- **Work task**
Please quote exactly the lines below from the line containing "HC Leu33Tyr beside target Ile65." to the line containing "Round 14 combined", both lines included, and nothing else.

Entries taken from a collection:

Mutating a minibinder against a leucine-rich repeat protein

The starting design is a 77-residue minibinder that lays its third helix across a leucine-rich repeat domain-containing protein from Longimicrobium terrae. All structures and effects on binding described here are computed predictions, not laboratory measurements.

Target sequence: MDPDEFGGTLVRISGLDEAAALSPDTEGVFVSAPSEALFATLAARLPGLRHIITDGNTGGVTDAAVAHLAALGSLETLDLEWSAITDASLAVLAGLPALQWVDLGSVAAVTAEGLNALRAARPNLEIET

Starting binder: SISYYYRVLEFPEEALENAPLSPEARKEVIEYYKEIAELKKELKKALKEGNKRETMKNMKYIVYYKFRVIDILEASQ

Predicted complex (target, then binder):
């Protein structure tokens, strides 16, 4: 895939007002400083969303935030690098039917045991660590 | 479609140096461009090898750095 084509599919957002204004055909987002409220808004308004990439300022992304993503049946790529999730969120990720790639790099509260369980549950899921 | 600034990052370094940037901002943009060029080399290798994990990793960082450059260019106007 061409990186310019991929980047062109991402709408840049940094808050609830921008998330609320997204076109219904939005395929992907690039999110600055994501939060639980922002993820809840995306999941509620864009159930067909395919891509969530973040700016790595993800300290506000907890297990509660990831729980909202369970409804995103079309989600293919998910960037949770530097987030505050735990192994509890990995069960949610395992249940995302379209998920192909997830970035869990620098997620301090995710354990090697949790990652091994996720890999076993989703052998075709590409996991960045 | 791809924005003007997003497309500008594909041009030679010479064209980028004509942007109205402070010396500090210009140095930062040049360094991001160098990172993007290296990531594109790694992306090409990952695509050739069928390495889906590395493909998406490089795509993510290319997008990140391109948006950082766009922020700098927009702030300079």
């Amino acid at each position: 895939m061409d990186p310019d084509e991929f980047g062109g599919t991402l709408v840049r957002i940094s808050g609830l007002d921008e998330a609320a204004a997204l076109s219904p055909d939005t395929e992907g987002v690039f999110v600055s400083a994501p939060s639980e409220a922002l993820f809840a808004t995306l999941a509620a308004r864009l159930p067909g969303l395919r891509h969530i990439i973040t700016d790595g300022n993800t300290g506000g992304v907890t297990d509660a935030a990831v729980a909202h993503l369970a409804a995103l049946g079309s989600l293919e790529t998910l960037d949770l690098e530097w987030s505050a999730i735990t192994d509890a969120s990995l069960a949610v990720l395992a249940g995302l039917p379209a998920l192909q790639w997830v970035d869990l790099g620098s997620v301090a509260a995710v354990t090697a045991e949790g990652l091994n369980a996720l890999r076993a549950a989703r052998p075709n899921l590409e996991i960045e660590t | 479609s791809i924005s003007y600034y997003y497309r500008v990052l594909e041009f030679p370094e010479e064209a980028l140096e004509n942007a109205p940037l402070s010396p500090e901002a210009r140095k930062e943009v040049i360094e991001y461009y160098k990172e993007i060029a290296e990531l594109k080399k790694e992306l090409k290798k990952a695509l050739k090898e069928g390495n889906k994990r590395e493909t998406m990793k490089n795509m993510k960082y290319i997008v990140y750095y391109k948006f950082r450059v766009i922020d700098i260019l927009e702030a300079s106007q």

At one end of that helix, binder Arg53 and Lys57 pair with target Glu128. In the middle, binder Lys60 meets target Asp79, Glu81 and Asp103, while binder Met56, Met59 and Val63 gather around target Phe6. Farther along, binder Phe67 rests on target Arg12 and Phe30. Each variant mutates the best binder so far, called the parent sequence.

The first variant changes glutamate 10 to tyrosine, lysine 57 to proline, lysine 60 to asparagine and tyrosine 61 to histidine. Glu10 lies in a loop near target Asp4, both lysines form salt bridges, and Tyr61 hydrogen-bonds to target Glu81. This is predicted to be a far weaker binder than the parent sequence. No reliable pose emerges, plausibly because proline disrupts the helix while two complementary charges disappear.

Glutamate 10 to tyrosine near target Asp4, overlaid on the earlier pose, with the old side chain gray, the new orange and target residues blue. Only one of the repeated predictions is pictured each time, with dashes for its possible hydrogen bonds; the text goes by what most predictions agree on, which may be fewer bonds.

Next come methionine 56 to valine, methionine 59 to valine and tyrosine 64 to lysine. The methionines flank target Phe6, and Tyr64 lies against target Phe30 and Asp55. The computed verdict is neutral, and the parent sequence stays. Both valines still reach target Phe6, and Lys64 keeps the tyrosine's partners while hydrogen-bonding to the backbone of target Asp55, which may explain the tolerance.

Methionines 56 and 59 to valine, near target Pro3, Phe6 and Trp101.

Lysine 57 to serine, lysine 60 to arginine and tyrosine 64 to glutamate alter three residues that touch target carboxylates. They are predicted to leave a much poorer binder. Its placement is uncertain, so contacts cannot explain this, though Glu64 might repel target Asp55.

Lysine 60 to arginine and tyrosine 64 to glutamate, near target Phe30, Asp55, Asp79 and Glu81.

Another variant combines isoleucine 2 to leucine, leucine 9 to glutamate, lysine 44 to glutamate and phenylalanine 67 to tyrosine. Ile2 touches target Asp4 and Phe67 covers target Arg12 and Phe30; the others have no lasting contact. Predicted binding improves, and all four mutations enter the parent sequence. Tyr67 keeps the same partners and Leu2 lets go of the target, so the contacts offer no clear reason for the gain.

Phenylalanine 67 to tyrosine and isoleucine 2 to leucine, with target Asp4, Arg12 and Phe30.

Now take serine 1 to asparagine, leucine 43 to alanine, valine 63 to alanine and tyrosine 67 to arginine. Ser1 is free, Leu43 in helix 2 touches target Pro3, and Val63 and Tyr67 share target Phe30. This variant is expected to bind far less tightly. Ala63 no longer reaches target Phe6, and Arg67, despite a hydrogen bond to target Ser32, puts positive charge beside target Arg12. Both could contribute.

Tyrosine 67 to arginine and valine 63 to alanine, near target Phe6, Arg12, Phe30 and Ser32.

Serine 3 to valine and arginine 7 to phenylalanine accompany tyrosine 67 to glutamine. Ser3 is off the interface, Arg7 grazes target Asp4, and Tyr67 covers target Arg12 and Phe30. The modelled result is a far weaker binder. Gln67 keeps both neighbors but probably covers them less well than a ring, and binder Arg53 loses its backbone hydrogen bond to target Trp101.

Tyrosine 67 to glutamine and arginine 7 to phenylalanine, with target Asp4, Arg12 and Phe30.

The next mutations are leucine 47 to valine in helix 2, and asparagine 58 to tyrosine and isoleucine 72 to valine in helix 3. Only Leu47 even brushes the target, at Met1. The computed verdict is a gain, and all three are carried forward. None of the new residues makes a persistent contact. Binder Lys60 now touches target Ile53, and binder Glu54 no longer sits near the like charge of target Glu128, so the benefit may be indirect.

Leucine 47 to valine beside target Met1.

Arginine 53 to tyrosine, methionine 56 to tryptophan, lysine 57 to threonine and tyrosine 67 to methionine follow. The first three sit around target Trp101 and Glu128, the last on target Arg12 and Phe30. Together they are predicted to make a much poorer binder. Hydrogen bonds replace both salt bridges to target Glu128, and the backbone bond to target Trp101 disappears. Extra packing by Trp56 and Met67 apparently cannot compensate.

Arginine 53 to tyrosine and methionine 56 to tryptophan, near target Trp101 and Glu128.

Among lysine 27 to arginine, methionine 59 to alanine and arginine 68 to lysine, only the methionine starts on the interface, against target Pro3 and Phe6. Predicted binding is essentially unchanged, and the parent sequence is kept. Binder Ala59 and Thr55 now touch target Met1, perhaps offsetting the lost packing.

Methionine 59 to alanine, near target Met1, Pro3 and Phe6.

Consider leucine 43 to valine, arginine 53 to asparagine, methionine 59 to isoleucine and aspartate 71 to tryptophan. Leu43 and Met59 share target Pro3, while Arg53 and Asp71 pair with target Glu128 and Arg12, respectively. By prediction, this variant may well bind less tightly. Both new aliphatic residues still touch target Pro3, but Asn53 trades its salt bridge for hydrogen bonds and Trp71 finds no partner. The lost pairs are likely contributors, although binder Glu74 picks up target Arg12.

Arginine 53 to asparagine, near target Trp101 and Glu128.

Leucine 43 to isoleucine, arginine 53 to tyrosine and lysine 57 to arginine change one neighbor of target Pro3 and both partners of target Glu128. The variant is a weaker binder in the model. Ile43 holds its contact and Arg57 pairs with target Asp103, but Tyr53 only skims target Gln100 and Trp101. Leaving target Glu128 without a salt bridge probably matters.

--

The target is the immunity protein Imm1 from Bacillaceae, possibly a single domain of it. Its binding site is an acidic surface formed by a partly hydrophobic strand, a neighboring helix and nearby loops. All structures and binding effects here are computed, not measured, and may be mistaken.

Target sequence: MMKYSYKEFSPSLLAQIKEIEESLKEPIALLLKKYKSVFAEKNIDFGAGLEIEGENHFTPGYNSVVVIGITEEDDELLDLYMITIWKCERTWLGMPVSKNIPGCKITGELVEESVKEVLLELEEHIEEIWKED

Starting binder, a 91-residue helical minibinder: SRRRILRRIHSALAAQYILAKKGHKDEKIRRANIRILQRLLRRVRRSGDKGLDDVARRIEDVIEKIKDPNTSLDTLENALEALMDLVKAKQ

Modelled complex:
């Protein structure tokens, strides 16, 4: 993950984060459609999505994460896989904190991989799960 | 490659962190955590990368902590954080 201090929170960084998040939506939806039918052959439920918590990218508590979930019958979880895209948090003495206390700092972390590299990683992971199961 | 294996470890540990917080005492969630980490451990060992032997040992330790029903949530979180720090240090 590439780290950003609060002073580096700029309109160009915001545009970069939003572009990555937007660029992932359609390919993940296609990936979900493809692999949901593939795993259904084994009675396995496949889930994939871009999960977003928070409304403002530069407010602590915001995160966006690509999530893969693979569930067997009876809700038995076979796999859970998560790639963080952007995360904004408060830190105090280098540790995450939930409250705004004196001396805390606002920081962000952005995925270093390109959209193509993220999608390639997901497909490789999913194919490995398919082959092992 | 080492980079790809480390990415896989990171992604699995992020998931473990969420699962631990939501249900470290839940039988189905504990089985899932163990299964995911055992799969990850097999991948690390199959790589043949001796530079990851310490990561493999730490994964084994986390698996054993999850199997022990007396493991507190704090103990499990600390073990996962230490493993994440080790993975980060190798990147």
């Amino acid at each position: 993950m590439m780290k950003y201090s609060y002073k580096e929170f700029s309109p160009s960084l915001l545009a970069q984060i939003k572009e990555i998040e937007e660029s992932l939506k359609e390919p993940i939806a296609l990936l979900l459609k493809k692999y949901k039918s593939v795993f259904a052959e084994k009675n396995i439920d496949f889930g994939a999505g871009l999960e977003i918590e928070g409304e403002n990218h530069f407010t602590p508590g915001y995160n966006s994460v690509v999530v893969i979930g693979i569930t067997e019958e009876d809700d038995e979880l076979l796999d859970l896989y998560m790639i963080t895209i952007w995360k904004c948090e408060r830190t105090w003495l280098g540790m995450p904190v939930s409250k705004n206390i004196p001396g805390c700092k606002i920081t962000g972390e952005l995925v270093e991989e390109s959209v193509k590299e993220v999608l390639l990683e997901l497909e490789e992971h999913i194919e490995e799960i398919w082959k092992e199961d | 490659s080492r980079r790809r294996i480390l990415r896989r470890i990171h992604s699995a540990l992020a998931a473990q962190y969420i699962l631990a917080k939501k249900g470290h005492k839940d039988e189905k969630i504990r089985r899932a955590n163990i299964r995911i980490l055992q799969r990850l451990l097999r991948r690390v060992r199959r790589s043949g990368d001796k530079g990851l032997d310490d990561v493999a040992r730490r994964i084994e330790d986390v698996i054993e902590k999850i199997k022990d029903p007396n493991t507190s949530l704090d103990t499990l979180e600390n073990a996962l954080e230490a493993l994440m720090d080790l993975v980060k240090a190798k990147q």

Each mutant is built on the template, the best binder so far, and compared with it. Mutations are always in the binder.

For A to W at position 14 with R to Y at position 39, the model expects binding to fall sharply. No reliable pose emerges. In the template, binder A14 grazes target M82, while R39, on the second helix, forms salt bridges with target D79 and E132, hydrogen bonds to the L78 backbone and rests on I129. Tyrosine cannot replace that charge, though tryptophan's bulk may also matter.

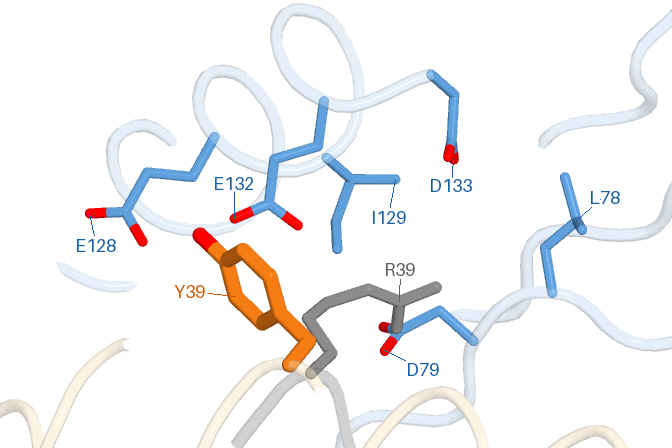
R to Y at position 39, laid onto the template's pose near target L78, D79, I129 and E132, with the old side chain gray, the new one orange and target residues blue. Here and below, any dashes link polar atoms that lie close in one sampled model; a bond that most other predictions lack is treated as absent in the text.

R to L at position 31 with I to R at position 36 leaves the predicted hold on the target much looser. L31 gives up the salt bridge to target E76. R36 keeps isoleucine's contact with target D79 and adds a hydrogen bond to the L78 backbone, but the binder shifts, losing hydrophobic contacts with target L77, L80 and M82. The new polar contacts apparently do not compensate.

==

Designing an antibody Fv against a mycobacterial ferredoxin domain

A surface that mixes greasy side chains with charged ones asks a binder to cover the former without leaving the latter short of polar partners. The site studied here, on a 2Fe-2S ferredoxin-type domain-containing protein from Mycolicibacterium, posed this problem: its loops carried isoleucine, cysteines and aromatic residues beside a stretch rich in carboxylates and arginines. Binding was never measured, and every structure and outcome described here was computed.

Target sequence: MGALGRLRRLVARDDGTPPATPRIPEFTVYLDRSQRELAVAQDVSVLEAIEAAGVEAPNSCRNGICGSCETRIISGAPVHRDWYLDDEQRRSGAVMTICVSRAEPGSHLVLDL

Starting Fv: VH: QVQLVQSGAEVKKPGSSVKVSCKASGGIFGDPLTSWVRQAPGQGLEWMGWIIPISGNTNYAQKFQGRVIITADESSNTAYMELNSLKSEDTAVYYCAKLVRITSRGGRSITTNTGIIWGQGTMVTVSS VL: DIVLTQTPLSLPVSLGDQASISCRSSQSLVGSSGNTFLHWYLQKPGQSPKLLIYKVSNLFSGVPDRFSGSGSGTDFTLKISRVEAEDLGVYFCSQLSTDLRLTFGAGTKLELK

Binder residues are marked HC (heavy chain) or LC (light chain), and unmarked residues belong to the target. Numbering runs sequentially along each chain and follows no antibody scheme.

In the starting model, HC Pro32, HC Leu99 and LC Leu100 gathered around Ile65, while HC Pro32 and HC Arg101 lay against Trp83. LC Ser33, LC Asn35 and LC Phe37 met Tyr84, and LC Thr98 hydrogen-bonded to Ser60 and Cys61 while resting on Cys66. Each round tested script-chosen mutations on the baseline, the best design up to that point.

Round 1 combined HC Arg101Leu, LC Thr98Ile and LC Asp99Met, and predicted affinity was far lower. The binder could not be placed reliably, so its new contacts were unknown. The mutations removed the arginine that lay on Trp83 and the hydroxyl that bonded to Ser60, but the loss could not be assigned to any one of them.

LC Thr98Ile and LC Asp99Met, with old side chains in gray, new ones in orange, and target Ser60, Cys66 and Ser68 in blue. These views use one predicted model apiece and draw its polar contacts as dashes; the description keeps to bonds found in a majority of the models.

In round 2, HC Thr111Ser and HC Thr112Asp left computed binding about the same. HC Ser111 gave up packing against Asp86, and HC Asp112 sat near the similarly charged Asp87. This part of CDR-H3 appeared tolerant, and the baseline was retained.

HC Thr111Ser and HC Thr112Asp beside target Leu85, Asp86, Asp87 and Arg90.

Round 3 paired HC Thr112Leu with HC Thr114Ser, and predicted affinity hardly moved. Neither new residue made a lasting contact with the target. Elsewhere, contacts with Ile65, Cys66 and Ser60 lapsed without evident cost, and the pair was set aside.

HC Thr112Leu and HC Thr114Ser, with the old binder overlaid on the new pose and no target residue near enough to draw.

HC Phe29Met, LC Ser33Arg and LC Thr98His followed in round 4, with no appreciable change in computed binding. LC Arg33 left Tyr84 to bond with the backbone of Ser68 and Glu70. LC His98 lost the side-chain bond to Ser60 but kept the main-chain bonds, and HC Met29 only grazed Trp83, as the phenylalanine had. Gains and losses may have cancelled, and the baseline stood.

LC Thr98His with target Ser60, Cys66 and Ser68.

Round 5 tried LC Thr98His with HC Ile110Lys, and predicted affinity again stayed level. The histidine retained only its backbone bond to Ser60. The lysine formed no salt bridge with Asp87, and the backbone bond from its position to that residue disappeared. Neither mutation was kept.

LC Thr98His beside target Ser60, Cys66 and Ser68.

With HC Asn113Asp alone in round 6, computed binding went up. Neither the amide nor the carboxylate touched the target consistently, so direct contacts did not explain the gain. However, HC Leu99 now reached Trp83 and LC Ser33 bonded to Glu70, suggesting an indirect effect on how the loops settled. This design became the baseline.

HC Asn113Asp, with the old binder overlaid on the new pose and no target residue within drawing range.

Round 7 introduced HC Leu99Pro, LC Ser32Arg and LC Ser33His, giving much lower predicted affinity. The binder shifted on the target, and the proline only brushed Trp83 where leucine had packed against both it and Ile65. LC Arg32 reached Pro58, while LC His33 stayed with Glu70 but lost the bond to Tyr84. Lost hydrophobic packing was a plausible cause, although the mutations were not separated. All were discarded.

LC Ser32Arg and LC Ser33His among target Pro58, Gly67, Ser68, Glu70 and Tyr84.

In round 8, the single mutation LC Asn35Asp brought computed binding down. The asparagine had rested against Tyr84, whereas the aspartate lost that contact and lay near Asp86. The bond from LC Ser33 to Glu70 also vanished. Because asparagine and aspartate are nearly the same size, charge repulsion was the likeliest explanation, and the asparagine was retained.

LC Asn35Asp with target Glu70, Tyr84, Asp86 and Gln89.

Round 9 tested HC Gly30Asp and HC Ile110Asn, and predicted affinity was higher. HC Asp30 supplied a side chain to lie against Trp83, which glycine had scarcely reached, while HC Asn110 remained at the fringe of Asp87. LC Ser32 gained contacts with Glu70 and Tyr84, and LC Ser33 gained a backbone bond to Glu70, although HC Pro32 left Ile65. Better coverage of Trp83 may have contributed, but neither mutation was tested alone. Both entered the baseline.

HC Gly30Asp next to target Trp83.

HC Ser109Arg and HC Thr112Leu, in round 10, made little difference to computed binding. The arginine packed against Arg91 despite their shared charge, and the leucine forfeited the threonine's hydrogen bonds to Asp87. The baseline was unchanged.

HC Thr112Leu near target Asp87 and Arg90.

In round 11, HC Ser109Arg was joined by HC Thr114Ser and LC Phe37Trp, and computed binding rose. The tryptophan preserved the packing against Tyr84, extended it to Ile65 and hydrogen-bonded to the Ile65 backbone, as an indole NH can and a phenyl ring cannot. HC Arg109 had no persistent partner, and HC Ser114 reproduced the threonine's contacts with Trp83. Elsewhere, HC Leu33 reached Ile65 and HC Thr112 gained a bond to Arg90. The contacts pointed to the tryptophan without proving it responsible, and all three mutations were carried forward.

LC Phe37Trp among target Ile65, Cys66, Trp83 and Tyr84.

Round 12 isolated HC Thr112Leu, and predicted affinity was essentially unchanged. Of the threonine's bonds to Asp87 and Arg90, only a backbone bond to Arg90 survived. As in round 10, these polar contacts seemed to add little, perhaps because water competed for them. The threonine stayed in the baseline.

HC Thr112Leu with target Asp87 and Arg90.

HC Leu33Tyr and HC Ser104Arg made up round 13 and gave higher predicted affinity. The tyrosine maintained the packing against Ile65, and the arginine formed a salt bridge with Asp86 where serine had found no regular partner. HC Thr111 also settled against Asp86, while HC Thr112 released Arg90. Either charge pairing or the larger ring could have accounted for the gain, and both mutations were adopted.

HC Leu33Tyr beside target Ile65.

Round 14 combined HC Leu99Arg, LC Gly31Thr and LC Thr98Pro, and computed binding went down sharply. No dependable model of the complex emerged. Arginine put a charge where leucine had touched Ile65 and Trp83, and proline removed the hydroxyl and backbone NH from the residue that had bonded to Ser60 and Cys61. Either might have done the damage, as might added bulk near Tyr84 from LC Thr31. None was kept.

- **Written response**
HC Leu33Tyr beside target Ile65.

Round 14 combined HC Leu99Arg, LC Gly31Thr and LC Thr98Pro, and computed binding went down sharply. No dependable model of the complex emerged. Arginine put a charge where leucine had touched Ile65 and Trp83, and proline removed the hydroxyl and backbone NH from the residue that had bonded to Ser60 and Cys61. Either might have done the damage, as might added bulk near Tyr84 from LC Thr31. None was kept.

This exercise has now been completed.